WHAT NEEDS TO BE DONE.
Look through the material below and give the number of lines where the string "modelled" occurs, with nothing added.

DATA RECORDS.
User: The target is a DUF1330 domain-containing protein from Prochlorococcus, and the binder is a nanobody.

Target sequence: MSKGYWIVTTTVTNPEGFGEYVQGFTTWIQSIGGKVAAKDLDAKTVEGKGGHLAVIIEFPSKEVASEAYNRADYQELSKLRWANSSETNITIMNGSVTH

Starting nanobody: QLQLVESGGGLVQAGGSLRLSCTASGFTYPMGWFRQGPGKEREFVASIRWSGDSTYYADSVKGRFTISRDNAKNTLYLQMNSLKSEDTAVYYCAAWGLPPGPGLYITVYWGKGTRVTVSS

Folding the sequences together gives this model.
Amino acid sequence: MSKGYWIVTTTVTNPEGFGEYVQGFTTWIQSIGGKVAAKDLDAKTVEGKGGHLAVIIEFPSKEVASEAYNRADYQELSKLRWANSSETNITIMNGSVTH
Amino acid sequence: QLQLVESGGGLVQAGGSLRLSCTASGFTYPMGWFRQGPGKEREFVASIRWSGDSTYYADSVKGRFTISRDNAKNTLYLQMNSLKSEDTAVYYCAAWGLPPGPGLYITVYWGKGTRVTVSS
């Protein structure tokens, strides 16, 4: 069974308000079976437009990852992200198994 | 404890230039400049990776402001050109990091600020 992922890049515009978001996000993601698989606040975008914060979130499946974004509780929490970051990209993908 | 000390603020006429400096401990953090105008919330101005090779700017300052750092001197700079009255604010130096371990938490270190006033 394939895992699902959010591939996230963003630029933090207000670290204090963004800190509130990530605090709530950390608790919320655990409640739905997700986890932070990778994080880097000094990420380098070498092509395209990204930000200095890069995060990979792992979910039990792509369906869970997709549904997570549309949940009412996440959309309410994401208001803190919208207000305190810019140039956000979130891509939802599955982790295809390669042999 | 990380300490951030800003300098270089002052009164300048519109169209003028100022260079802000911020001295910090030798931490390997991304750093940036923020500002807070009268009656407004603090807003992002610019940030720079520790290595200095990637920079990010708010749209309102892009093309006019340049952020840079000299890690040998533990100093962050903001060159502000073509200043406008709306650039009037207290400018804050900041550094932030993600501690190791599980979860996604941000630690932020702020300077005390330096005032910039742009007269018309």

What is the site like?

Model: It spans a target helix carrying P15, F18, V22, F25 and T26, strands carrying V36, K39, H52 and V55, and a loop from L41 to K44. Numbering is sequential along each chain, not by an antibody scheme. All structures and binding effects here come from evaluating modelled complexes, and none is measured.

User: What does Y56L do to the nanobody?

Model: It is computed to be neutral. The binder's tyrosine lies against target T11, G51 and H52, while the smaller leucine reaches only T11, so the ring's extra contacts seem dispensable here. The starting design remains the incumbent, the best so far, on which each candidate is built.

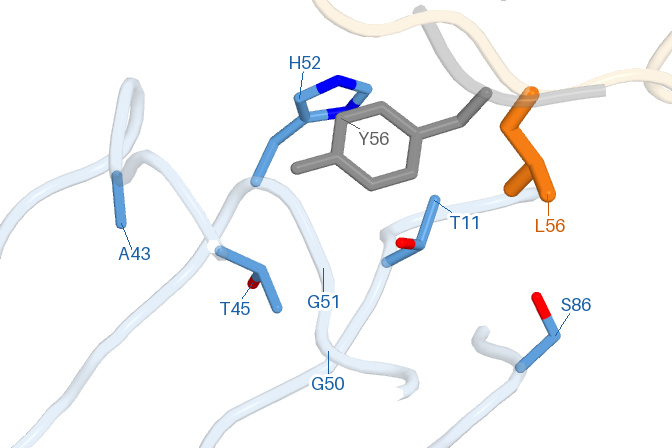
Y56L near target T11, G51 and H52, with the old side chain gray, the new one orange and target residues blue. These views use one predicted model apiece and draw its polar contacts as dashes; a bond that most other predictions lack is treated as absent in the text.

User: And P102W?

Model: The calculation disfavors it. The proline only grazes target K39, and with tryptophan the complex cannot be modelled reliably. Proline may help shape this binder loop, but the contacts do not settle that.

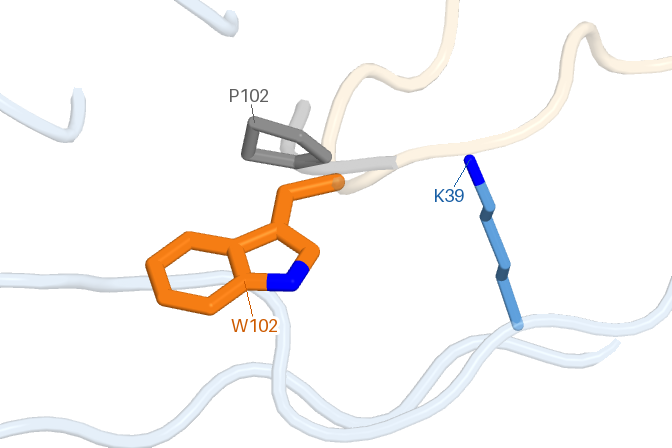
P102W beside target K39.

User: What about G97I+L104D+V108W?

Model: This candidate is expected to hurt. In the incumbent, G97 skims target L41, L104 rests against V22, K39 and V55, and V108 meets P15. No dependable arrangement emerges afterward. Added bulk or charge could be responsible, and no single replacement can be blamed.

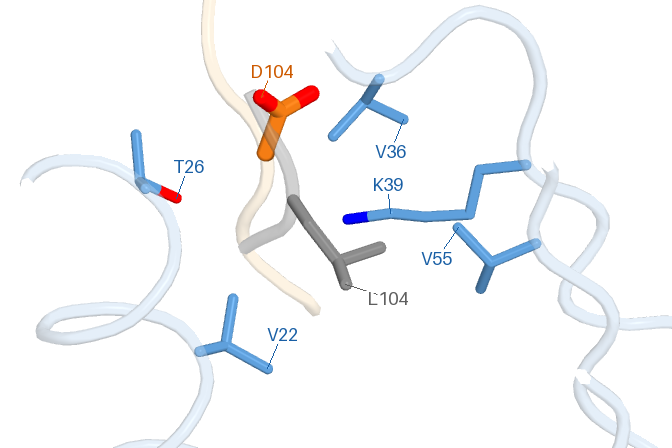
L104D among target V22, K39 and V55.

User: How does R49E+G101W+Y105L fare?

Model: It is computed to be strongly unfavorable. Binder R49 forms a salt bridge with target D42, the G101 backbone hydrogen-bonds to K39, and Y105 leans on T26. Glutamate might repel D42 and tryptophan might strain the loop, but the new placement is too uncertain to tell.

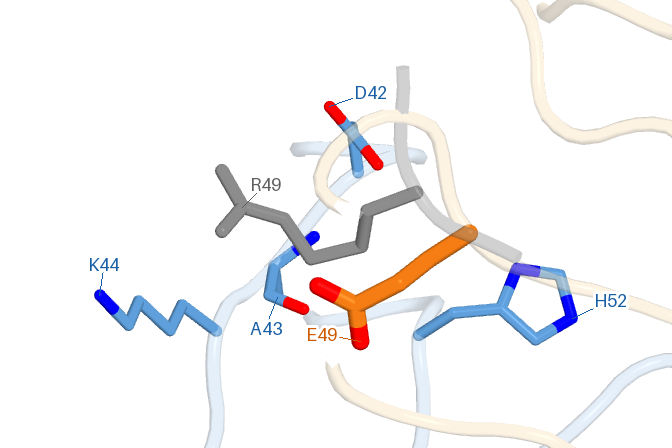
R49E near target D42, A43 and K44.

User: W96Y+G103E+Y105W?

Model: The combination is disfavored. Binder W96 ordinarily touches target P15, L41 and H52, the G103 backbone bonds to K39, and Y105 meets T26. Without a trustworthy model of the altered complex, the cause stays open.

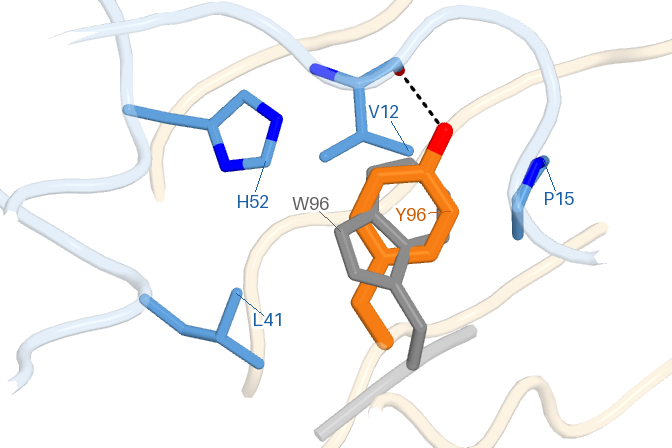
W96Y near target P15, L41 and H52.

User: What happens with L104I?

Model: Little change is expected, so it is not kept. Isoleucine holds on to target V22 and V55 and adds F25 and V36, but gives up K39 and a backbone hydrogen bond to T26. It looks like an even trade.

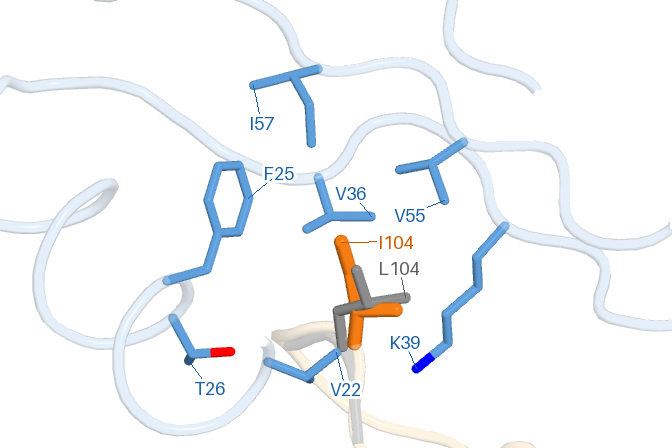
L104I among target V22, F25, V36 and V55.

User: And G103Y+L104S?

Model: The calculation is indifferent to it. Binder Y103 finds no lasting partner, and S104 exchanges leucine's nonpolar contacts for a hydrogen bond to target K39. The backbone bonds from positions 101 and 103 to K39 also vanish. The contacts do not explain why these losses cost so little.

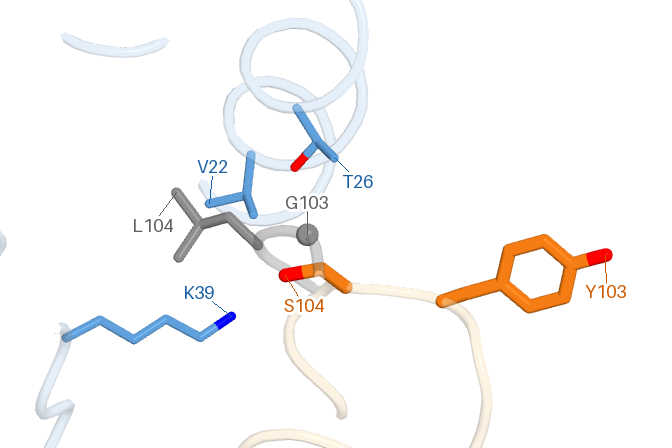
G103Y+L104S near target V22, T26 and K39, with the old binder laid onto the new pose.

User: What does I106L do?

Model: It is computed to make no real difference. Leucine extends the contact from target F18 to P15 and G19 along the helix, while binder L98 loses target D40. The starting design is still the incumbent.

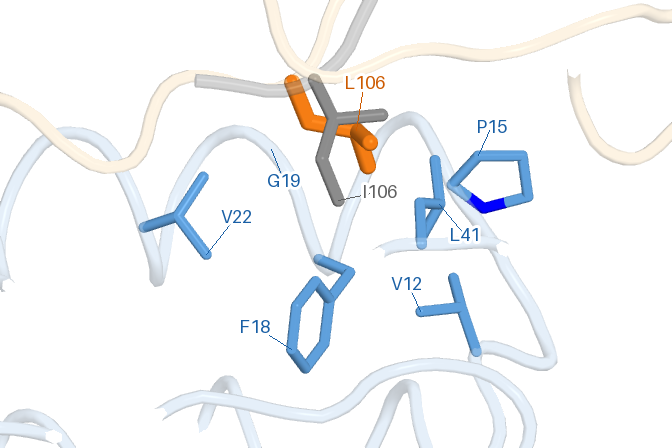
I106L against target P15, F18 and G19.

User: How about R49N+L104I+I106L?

YOUR RESPONSE.
2